From the line holding "User: Then comes" through the line holding "User: What if" below, write out every line exactly; include both of those lines and drop the pictures.

Recorded data
* * * * *

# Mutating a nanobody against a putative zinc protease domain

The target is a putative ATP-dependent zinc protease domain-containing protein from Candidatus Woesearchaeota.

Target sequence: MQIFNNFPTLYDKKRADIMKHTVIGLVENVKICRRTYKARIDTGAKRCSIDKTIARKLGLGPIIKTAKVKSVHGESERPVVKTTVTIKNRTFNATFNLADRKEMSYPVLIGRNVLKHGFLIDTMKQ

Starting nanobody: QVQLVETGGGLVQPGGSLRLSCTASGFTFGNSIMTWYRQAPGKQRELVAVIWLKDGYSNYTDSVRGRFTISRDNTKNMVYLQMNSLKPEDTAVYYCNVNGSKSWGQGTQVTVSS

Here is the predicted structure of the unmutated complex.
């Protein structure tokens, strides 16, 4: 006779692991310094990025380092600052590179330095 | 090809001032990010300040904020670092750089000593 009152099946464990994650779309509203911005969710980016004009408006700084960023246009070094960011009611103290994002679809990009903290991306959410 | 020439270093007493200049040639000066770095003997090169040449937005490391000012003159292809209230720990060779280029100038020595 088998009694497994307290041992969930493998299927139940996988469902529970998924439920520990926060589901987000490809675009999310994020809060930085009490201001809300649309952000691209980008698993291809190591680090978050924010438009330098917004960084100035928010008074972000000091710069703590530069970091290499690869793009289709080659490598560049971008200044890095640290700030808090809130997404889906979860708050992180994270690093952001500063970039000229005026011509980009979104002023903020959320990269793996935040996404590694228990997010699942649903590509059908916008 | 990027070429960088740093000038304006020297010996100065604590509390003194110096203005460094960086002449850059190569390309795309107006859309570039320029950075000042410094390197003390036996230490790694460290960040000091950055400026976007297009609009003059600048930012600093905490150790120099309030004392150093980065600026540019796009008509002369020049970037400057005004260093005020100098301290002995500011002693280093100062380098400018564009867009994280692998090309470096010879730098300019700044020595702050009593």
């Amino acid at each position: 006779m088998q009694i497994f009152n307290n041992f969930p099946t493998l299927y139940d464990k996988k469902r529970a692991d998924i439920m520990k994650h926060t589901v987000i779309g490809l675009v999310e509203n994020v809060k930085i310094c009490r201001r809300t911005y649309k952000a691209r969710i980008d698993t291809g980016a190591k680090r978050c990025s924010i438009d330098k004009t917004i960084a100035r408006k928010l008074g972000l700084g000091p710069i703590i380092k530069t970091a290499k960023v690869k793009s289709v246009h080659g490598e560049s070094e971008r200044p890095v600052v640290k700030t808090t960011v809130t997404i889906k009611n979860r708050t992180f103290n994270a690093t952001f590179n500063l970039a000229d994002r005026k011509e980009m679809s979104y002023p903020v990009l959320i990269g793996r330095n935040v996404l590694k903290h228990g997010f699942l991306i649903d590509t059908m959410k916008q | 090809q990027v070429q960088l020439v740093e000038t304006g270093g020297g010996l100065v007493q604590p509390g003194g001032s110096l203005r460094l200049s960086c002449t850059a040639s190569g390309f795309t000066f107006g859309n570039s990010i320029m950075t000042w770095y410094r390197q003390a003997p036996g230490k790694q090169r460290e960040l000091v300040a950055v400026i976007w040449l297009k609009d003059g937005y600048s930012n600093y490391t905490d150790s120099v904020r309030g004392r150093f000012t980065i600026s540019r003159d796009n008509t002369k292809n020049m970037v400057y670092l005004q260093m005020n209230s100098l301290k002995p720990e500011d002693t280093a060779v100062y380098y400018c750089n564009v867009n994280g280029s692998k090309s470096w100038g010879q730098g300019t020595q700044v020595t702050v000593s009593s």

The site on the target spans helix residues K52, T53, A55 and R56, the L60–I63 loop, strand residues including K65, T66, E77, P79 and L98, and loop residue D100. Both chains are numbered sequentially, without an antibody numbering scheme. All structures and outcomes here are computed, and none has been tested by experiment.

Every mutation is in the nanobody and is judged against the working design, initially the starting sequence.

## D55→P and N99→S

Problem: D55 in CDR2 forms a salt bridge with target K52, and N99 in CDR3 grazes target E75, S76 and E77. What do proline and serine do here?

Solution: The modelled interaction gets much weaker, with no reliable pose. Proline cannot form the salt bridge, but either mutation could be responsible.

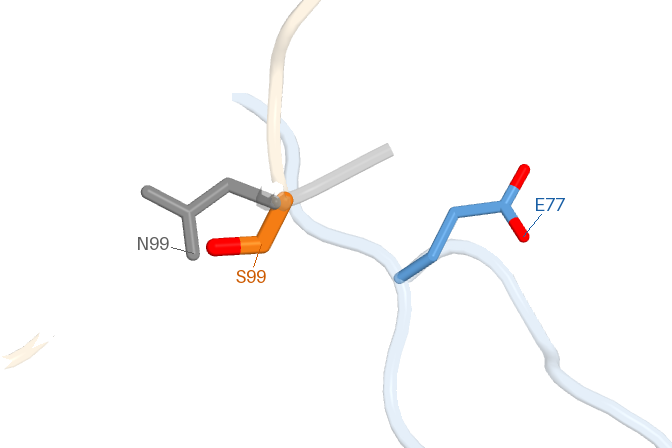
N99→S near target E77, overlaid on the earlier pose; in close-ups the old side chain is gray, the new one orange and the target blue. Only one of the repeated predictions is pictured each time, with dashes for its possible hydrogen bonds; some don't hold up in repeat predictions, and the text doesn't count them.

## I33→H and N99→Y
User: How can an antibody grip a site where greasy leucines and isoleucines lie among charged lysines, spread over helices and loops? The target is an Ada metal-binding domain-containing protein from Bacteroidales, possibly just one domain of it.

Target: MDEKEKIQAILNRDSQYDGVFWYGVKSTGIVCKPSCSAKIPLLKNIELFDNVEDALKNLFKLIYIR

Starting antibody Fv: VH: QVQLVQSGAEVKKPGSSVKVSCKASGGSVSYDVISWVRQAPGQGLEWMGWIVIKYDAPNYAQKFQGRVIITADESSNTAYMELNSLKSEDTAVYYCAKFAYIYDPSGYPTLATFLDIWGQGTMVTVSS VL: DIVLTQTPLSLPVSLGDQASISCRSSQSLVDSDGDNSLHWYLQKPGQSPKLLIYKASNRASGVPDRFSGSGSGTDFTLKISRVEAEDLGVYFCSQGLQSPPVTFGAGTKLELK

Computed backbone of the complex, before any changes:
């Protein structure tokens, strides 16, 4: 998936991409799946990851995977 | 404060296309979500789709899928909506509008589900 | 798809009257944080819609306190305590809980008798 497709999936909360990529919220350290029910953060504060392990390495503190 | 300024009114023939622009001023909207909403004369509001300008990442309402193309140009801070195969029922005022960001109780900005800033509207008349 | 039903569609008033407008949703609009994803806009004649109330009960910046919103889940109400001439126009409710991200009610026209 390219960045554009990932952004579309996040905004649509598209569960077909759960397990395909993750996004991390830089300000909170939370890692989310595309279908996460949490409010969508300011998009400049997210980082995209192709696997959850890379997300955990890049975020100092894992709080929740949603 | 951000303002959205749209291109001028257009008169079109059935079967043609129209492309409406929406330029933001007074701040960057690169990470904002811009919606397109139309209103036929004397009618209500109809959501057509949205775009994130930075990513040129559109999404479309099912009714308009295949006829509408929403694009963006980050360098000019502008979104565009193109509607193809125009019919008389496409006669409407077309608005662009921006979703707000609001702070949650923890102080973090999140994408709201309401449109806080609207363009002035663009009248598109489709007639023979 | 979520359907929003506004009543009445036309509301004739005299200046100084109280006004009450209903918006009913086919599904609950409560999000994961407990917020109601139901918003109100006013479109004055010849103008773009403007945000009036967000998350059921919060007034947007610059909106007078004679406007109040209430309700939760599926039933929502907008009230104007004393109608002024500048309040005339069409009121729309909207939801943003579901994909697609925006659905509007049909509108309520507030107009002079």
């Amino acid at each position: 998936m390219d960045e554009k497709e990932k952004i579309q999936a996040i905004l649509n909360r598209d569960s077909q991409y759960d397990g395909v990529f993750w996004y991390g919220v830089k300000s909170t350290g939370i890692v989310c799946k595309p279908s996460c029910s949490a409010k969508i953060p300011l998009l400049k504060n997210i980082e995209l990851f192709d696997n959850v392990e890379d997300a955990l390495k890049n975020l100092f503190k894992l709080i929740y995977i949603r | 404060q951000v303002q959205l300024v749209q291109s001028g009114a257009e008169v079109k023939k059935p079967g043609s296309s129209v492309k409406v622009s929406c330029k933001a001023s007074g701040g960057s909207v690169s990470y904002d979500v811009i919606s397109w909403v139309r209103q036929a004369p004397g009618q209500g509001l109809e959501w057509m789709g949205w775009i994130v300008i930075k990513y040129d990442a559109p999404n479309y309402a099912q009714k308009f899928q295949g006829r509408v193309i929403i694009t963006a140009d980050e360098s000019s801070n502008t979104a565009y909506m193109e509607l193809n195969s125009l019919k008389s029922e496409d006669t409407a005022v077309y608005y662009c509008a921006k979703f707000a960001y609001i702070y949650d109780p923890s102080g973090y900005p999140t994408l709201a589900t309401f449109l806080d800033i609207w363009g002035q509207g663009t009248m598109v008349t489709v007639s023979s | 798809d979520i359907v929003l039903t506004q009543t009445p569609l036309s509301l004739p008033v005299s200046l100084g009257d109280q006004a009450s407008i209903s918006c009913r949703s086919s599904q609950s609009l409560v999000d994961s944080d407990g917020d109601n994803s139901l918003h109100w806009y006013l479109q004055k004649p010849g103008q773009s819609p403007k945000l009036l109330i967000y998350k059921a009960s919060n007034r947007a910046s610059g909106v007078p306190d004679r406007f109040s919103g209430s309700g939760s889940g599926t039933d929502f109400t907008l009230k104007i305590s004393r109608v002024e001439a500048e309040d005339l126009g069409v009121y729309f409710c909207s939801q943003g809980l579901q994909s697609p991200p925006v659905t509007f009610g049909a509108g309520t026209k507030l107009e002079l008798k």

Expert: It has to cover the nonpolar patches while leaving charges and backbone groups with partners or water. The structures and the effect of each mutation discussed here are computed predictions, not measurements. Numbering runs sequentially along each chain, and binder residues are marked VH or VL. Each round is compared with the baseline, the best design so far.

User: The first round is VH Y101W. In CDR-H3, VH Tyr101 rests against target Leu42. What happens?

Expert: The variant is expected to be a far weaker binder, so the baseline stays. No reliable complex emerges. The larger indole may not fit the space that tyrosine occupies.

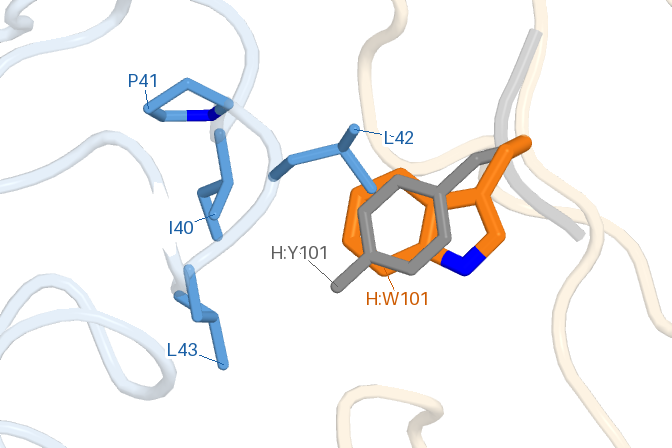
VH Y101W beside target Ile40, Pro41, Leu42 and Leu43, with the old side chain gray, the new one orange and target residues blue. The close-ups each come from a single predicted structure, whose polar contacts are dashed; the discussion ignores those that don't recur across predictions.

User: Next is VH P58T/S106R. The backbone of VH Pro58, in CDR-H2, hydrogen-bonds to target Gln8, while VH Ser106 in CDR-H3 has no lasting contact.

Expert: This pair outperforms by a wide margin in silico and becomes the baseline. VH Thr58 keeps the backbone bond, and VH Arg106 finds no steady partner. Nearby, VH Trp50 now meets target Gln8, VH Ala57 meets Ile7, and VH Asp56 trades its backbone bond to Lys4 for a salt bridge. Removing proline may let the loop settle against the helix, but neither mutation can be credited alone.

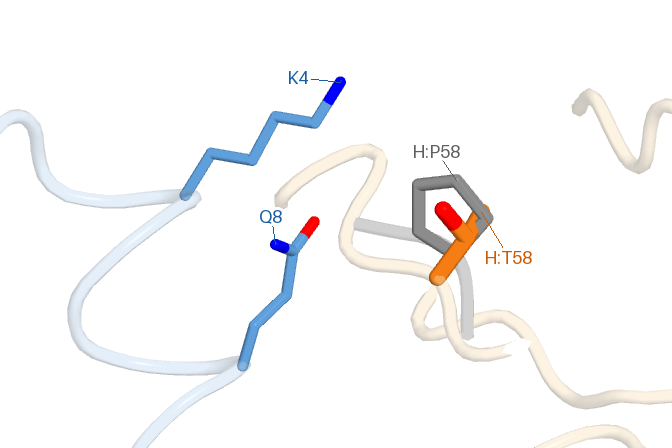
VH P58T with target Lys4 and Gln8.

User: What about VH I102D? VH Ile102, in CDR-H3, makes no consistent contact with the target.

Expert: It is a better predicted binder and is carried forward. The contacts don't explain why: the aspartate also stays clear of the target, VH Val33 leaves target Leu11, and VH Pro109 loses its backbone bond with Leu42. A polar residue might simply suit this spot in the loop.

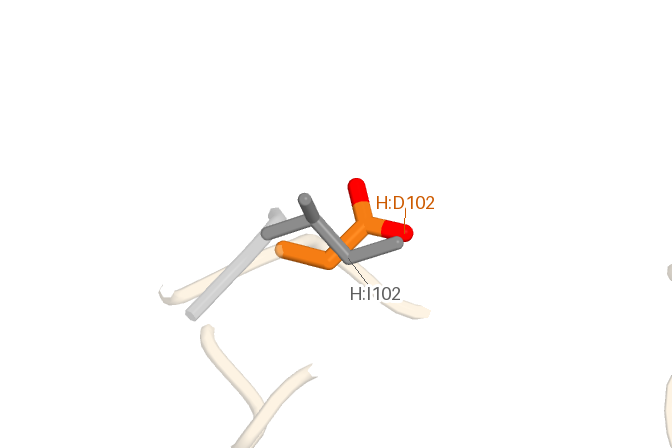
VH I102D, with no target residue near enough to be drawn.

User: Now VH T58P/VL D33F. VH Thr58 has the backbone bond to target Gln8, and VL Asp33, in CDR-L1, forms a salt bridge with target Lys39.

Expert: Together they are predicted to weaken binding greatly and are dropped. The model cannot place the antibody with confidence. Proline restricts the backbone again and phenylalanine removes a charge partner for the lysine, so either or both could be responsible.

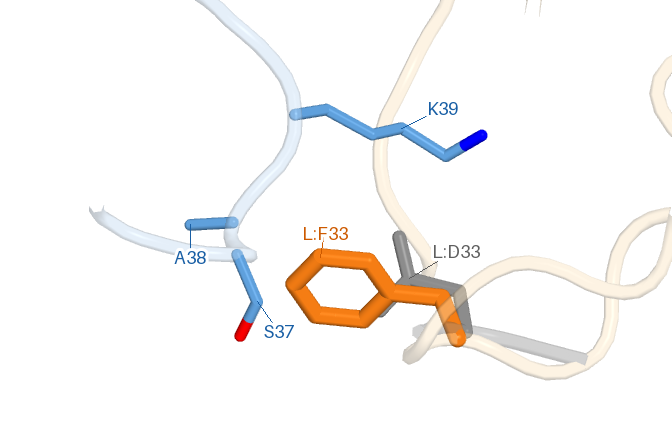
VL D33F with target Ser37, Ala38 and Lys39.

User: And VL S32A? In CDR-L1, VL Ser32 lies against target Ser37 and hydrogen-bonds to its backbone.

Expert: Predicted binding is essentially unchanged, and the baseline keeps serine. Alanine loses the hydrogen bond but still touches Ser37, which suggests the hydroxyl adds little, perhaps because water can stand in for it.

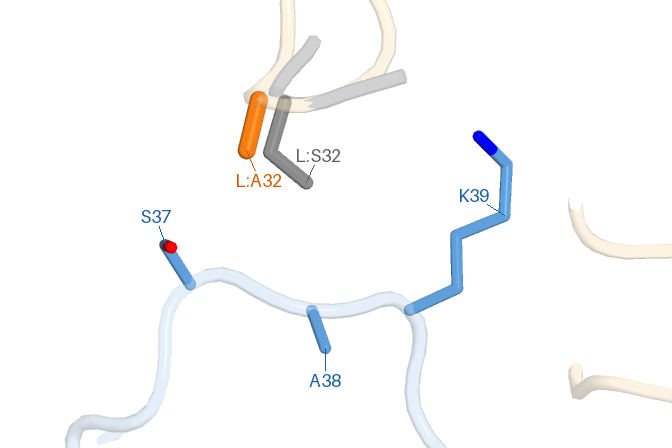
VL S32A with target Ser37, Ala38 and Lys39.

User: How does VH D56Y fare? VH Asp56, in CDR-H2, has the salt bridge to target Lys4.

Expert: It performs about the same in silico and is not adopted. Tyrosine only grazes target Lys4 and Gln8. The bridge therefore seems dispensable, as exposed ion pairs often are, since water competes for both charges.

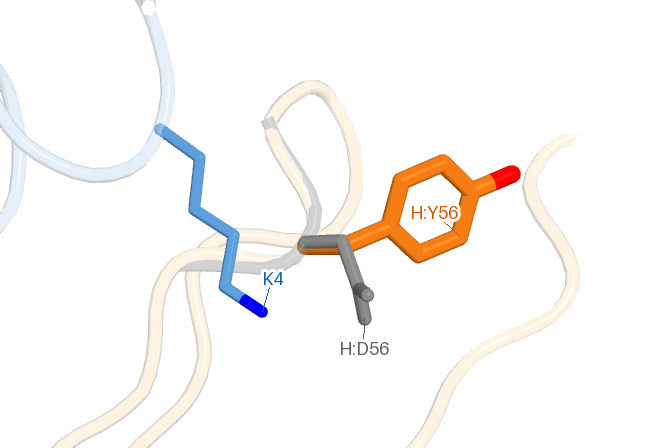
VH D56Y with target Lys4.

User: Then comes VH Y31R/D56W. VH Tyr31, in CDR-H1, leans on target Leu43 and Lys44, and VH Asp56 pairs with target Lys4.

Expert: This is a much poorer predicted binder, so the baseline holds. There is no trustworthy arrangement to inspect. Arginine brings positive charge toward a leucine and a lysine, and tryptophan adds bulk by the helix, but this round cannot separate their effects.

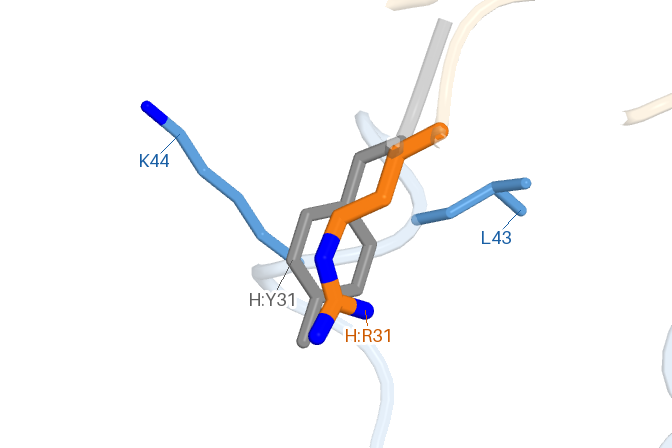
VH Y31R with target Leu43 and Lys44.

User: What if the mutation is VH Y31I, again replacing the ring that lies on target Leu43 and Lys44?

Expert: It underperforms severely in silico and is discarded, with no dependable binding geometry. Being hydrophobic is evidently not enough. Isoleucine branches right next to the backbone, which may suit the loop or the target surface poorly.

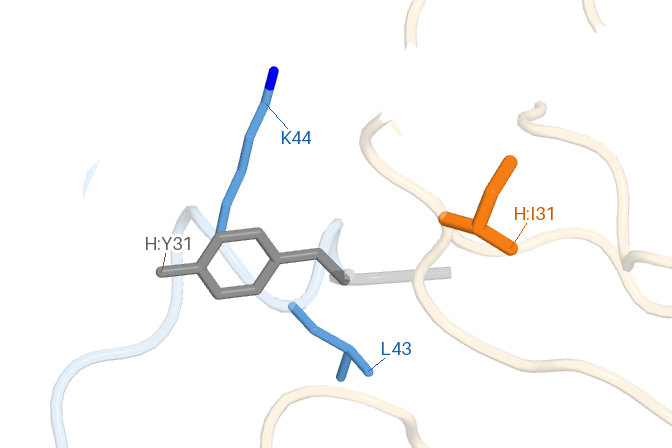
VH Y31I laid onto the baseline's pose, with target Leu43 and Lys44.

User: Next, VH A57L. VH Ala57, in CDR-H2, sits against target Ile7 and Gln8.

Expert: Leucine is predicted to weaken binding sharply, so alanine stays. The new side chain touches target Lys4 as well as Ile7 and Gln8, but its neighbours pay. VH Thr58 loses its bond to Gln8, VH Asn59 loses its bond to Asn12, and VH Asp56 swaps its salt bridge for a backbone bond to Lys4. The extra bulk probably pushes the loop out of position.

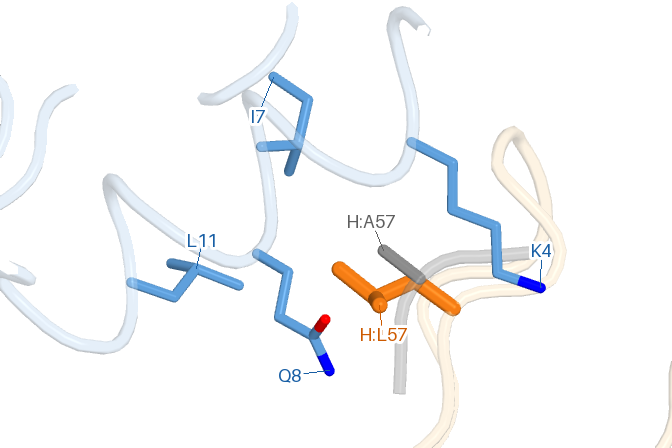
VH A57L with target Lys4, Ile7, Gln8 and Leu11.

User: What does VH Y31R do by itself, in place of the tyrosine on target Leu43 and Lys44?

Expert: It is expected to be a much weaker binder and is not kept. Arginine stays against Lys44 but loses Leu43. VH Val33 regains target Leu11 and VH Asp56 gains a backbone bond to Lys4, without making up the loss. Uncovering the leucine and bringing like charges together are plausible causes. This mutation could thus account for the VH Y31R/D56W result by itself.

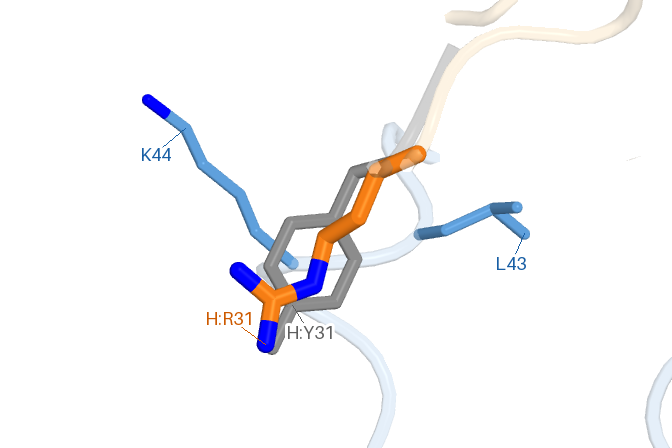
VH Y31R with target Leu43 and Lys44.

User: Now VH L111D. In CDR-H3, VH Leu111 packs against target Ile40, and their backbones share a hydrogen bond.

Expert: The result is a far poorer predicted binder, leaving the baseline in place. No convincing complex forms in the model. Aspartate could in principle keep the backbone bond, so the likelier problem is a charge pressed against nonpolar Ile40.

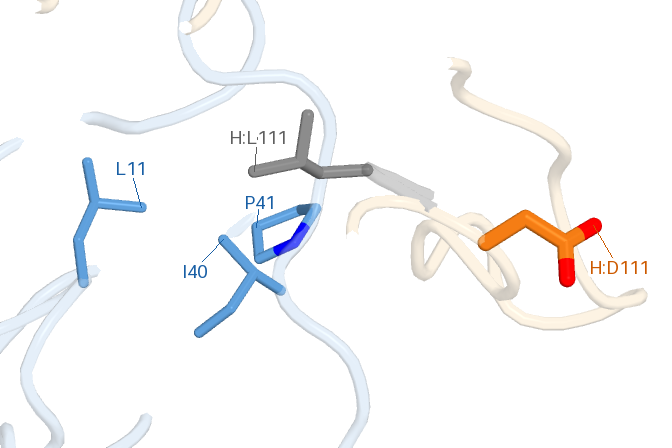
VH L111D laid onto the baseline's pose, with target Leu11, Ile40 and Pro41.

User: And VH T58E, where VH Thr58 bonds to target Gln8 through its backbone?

* * * * *

### Answer to this task:
User: Then comes VH Y31R/D56W. VH Tyr31, in CDR-H1, leans on target Leu43 and Lys44, and VH Asp56 pairs with target Lys4.

Expert: This is a much poorer predicted binder, so the baseline holds. There is no trustworthy arrangement to inspect. Arginine brings positive charge toward a leucine and a lysine, and tryptophan adds bulk by the helix, but this round cannot separate their effects.

VH Y31R with target Leu43 and Lys44.

User: What if the mutation is VH Y31I, again replacing the ring that lies on target Leu43 and Lys44?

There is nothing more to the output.